- **THE TASK**:
While reading through the material below, copy each line that holds the word "design".

- **ENTRIES SHOWN**:

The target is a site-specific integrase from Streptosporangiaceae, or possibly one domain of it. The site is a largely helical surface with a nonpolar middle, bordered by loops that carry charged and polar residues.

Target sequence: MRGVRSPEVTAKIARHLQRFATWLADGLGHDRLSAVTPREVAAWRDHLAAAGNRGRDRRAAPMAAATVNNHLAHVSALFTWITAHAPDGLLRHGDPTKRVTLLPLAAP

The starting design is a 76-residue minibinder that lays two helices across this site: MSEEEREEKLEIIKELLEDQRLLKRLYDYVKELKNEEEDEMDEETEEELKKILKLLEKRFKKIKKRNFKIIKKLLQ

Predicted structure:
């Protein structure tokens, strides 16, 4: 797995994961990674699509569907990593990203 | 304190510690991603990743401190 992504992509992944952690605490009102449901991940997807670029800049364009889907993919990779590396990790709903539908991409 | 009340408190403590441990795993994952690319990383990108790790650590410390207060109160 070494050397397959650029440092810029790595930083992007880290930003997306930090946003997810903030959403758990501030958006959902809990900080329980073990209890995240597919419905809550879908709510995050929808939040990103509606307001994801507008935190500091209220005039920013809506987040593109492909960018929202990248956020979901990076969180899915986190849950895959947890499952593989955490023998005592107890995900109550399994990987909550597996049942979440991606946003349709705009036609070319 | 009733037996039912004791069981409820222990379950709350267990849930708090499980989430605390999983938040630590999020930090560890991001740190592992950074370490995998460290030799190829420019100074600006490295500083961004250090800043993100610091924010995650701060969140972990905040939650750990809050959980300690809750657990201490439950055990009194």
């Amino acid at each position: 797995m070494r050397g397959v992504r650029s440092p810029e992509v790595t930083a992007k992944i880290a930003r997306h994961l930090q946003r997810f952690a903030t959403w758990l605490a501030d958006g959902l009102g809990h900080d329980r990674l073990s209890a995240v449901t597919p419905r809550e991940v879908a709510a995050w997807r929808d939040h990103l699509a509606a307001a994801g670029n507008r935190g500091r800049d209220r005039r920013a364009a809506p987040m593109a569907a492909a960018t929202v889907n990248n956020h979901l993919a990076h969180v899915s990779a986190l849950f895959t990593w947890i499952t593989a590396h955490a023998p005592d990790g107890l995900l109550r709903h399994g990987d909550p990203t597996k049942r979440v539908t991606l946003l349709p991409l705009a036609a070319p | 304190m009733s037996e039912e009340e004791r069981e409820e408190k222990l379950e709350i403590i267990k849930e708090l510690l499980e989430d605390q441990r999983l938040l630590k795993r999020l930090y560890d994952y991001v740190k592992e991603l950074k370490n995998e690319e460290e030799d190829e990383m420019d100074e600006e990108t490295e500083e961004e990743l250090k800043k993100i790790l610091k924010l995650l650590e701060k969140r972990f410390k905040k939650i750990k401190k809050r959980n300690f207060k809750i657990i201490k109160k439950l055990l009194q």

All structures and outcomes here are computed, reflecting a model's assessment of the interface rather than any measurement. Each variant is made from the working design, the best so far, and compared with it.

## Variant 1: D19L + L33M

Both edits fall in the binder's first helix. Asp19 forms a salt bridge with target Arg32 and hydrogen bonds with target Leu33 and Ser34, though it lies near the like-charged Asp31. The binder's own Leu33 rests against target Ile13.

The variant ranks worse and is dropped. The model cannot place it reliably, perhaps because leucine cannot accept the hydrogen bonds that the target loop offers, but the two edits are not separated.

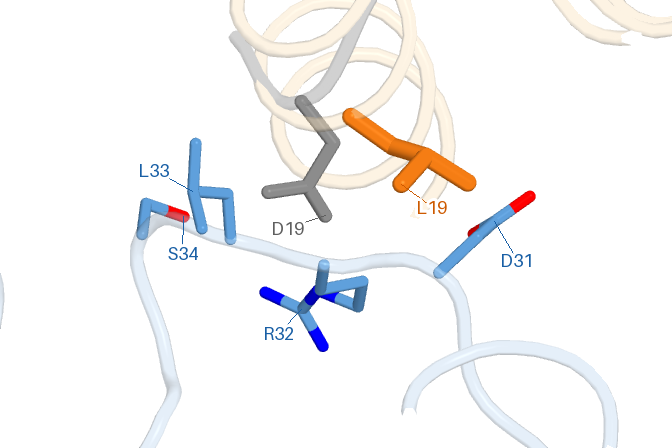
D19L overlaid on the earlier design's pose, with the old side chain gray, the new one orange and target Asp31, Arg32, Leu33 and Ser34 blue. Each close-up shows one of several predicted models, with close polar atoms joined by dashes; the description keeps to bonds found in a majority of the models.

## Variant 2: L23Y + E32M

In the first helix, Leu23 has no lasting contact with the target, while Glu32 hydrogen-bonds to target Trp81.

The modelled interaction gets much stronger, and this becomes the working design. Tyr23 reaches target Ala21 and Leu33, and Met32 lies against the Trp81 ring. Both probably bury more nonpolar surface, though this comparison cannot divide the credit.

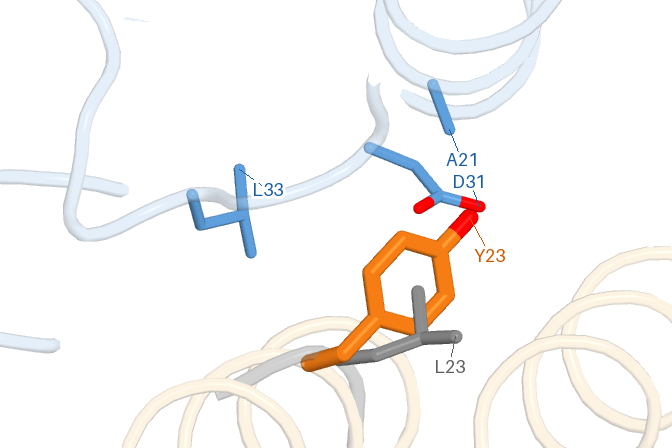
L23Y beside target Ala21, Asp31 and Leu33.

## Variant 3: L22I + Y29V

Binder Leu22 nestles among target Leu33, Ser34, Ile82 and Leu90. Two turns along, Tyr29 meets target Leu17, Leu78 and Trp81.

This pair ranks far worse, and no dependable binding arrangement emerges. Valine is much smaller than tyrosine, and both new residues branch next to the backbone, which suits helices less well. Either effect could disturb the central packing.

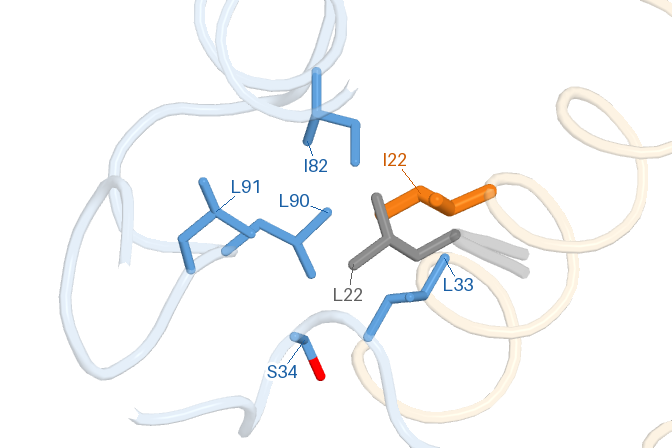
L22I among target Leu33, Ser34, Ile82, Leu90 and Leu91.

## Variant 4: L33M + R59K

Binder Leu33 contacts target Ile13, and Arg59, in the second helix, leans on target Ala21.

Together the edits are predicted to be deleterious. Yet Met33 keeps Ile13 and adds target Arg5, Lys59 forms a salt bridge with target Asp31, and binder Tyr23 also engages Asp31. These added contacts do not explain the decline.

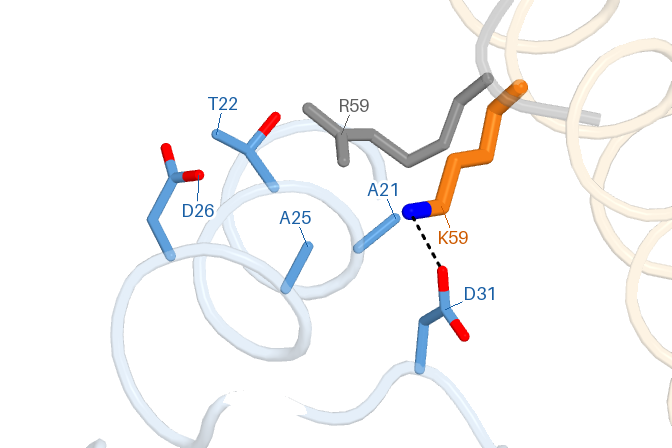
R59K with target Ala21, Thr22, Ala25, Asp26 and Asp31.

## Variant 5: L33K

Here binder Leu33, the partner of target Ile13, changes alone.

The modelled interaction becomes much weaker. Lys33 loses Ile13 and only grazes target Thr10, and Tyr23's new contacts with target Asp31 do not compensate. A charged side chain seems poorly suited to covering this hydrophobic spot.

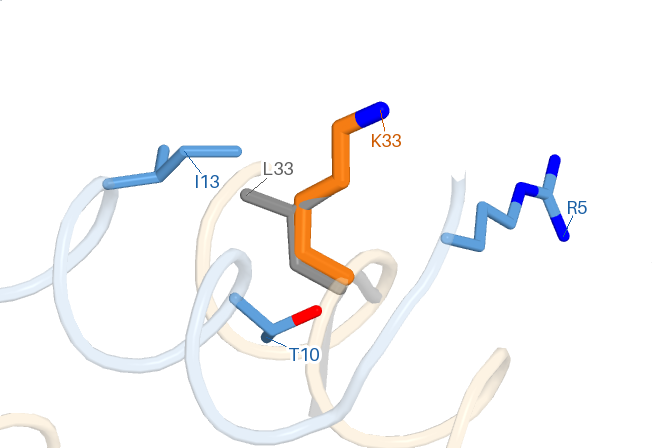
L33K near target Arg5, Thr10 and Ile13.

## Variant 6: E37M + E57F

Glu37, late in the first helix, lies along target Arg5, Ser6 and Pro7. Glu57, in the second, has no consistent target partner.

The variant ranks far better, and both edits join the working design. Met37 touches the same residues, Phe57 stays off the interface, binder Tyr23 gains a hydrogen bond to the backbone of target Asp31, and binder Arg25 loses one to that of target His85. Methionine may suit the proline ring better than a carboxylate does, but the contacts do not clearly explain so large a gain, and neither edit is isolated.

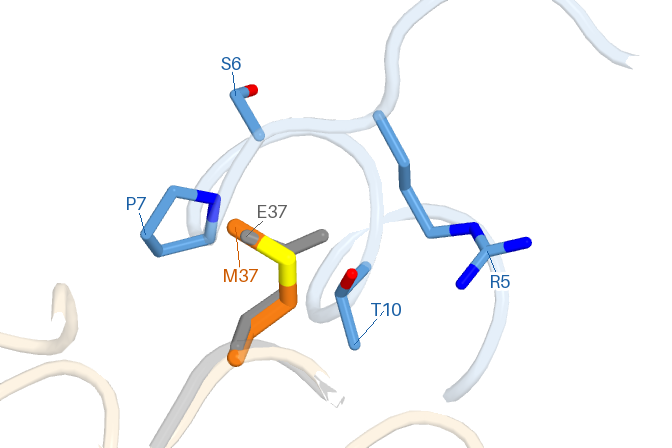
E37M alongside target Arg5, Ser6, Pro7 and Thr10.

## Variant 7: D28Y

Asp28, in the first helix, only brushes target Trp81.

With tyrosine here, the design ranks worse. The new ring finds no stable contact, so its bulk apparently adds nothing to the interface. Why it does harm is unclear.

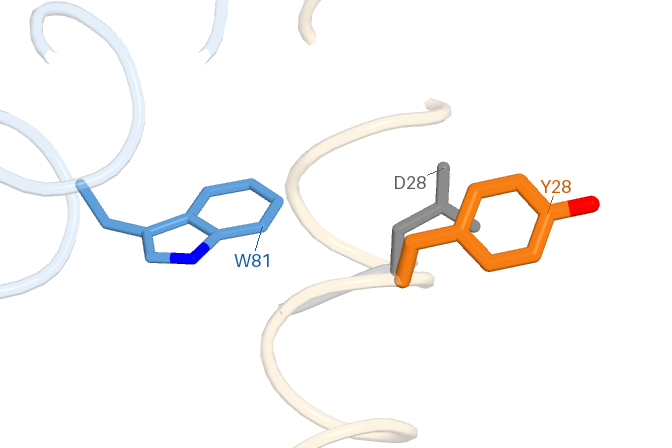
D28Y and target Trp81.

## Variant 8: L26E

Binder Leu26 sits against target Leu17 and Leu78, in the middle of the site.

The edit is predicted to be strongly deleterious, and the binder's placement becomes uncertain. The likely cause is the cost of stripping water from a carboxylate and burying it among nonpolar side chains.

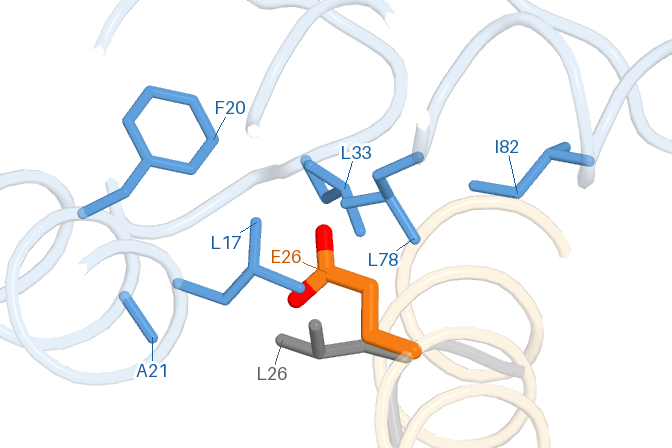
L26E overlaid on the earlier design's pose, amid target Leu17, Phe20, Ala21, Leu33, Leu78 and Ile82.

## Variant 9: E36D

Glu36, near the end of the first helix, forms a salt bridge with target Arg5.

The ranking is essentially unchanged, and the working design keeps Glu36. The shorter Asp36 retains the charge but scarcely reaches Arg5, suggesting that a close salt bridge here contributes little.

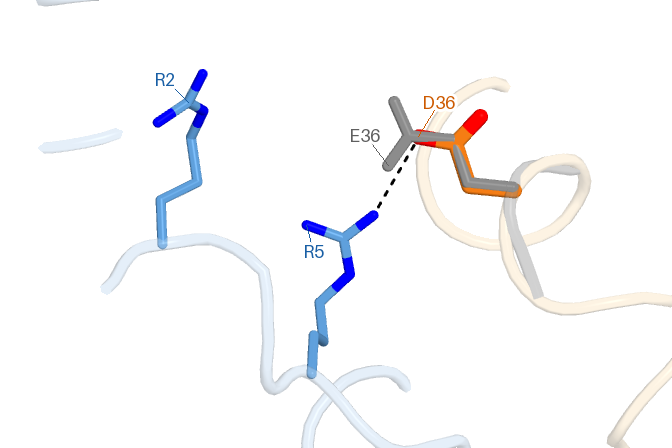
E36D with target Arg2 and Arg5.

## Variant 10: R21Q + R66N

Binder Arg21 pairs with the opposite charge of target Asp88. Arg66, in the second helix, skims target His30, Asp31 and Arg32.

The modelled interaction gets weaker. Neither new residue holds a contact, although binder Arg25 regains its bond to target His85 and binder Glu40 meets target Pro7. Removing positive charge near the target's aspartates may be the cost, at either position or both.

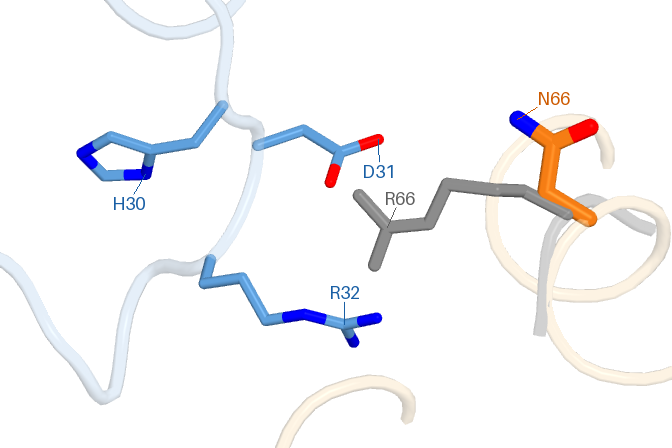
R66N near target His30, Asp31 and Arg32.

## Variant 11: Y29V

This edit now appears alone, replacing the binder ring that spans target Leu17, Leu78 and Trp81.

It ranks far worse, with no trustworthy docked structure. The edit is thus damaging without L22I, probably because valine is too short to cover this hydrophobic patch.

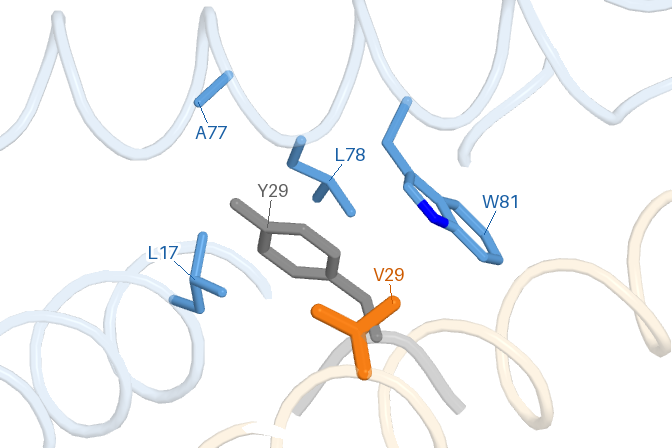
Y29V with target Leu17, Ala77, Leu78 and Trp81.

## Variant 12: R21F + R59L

- **RESPONSE FOR THIS EXERCISE**:
The starting design is a 76-residue minibinder that lays two helices across this site: MSEEEREEKLEIIKELLEDQRLLKRLYDYVKELKNEEEDEMDEETEEELKKILKLLEKRFKKIKKRNFKIIKKLLQ
All structures and outcomes here are computed, reflecting a model's assessment of the interface rather than any measurement. Each variant is made from the working design, the best so far, and compared with it.
D19L overlaid on the earlier design's pose, with the old side chain gray, the new one orange and target Asp31, Arg32, Leu33 and Ser34 blue. Each close-up shows one of several predicted models, with close polar atoms joined by dashes; the description keeps to bonds found in a majority of the models.
The modelled interaction gets much stronger, and this becomes the working design. Tyr23 reaches target Ala21 and Leu33, and Met32 lies against the Trp81 ring. Both probably bury more nonpolar surface, though this comparison cannot divide the credit.
The variant ranks far better, and both edits join the working design. Met37 touches the same residues, Phe57 stays off the interface, binder Tyr23 gains a hydrogen bond to the backbone of target Asp31, and binder Arg25 loses one to that of target His85. Methionine may suit the proline ring better than a carboxylate does, but the contacts do not clearly explain so large a gain, and neither edit is isolated.
With tyrosine here, the design ranks worse. The new ring finds no stable contact, so its bulk apparently adds nothing to the interface. Why it does harm is unclear.
L26E overlaid on the earlier design's pose, amid target Leu17, Phe20, Ala21, Leu33, Leu78 and Ile82.
The ranking is essentially unchanged, and the working design keeps Glu36. The shorter Asp36 retains the charge but scarcely reaches Arg5, suggesting that a close salt bridge here contributes little.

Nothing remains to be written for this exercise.